Researchers at Ben-Gurion University of the Negev say that the popular dieting strategy of serving food on smaller plates does not necessarily trick us into eating less.
“Plate size doesn’t matter as much as we think it does,” says Dr. Tzvi Ganel, head of the Laboratory for Visual Perception and Action in the university’s psychology department, in a media release. “Even if you’re hungry and haven’t eaten, or are trying to cut back on portions, a serving looks similar whether it fills a smaller plate or is surrounded by empty space on a larger one.”

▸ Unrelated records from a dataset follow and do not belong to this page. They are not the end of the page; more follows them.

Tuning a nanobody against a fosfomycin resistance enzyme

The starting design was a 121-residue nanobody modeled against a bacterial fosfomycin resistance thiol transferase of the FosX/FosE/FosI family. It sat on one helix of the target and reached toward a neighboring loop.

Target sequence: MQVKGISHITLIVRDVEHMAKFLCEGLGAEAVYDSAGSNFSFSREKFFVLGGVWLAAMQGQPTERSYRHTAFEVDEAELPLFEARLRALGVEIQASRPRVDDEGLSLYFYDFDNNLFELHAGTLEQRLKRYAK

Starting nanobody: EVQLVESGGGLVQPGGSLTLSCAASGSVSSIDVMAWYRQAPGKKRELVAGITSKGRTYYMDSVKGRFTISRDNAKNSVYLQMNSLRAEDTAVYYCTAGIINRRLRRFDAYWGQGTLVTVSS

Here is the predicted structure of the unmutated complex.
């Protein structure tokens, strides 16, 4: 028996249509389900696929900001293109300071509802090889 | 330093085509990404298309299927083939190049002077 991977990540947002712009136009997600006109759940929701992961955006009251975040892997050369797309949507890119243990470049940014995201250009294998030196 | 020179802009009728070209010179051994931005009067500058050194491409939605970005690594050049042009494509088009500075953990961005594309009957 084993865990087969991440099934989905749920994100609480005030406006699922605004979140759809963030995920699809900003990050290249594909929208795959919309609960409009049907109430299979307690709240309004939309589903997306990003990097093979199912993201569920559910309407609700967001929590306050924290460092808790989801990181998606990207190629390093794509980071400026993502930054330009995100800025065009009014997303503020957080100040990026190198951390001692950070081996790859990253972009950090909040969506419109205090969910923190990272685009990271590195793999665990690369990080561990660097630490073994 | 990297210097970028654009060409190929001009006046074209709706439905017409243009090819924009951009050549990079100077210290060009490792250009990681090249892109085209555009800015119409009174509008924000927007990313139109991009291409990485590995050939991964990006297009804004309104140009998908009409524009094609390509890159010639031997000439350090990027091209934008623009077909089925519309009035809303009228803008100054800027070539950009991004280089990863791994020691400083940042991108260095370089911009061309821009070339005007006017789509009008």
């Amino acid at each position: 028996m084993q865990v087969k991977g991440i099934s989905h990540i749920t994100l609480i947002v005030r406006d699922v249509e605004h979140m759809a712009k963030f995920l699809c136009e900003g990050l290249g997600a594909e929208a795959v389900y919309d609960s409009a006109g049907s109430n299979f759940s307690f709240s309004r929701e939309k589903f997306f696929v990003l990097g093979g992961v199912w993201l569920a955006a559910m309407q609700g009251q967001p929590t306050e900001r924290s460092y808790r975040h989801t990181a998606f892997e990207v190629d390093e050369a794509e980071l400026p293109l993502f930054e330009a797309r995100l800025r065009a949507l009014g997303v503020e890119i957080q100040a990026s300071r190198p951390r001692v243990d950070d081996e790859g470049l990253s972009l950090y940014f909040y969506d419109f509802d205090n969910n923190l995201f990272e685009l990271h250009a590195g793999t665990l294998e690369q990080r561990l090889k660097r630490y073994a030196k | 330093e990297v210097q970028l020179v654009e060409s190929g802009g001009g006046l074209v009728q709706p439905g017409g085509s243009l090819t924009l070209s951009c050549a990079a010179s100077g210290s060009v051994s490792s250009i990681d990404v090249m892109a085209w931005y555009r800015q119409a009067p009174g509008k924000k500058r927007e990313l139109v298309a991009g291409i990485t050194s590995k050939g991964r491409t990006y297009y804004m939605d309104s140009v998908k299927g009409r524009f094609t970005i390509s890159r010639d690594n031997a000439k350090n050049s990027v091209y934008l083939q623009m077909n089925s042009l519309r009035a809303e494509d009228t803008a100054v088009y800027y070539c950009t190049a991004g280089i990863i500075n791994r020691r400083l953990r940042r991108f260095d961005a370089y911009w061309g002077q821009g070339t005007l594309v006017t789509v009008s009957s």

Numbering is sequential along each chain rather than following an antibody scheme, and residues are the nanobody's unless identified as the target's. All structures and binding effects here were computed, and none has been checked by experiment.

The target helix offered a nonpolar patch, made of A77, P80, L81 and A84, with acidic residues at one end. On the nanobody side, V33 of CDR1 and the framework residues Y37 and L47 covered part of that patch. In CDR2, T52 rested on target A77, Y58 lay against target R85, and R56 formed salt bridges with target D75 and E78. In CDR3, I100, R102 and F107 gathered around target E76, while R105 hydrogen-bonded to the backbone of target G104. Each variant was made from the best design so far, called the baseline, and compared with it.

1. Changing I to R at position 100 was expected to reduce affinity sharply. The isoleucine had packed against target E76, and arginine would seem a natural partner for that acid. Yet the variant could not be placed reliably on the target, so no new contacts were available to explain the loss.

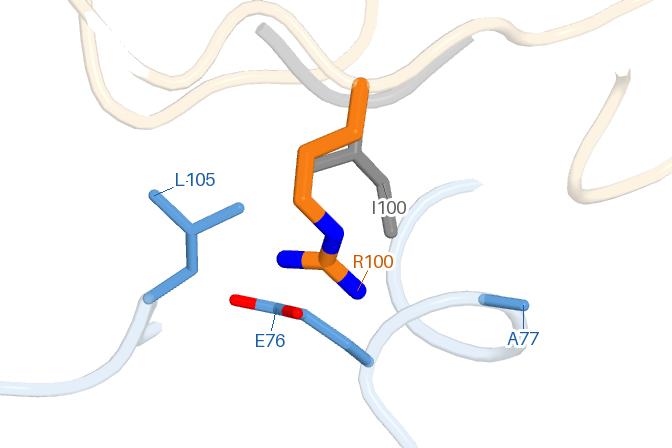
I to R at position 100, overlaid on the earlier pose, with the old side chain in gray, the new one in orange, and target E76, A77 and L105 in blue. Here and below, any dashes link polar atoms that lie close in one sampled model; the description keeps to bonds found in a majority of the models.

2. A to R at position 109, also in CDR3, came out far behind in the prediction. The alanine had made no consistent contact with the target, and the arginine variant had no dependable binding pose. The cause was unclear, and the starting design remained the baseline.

Some dieters may try eating off of smaller plates, hoping that they will feel full because the serving size appears larger on the smaller plate. This strategy is based on the classic Delbouef illusion, which found that people seeing a black circle inside a larger circle perceived the circle to be smaller than when the same sized black circle was placed inside a smaller circle.
This is the first study to find out whether plate size matters when people are deprived of food.
Researchers determined that hunger seems to help with visual perception of food portions. In the experiment, participants who had eaten recently had a difficult time estimating pizza portions that were placed on larger versus smaller trays. But participants who had not eaten for at least three hours were better able to estimate portion sizes correctly.
The authors caution that their results only applied to food sizes. Both groups of participants performed about the same when asked to compare sizes of black circles and hubcaps placed inside different sized circles. Study authors say the results suggest that hunger strengthens our ability to analyze and process what we are seeing.
“Over the last decade, restaurants and other food businesses have been using progressively smaller dishes to conform to the perceptual bias that it will reduce food consumption,” says Ganel. “This study debunks that notion. When people are hungry, especially when dieting, they are less likely to be fooled by the plate size, more likely to realize they are eating less and more prone to overeating later.”
So don’t kid yourself. Put away the Barbie plates and give it three hours. Then grab that giant plate and dig in. Your eyes will choose the right size.
The study was published in the September 1, 2018 edition of Appetite.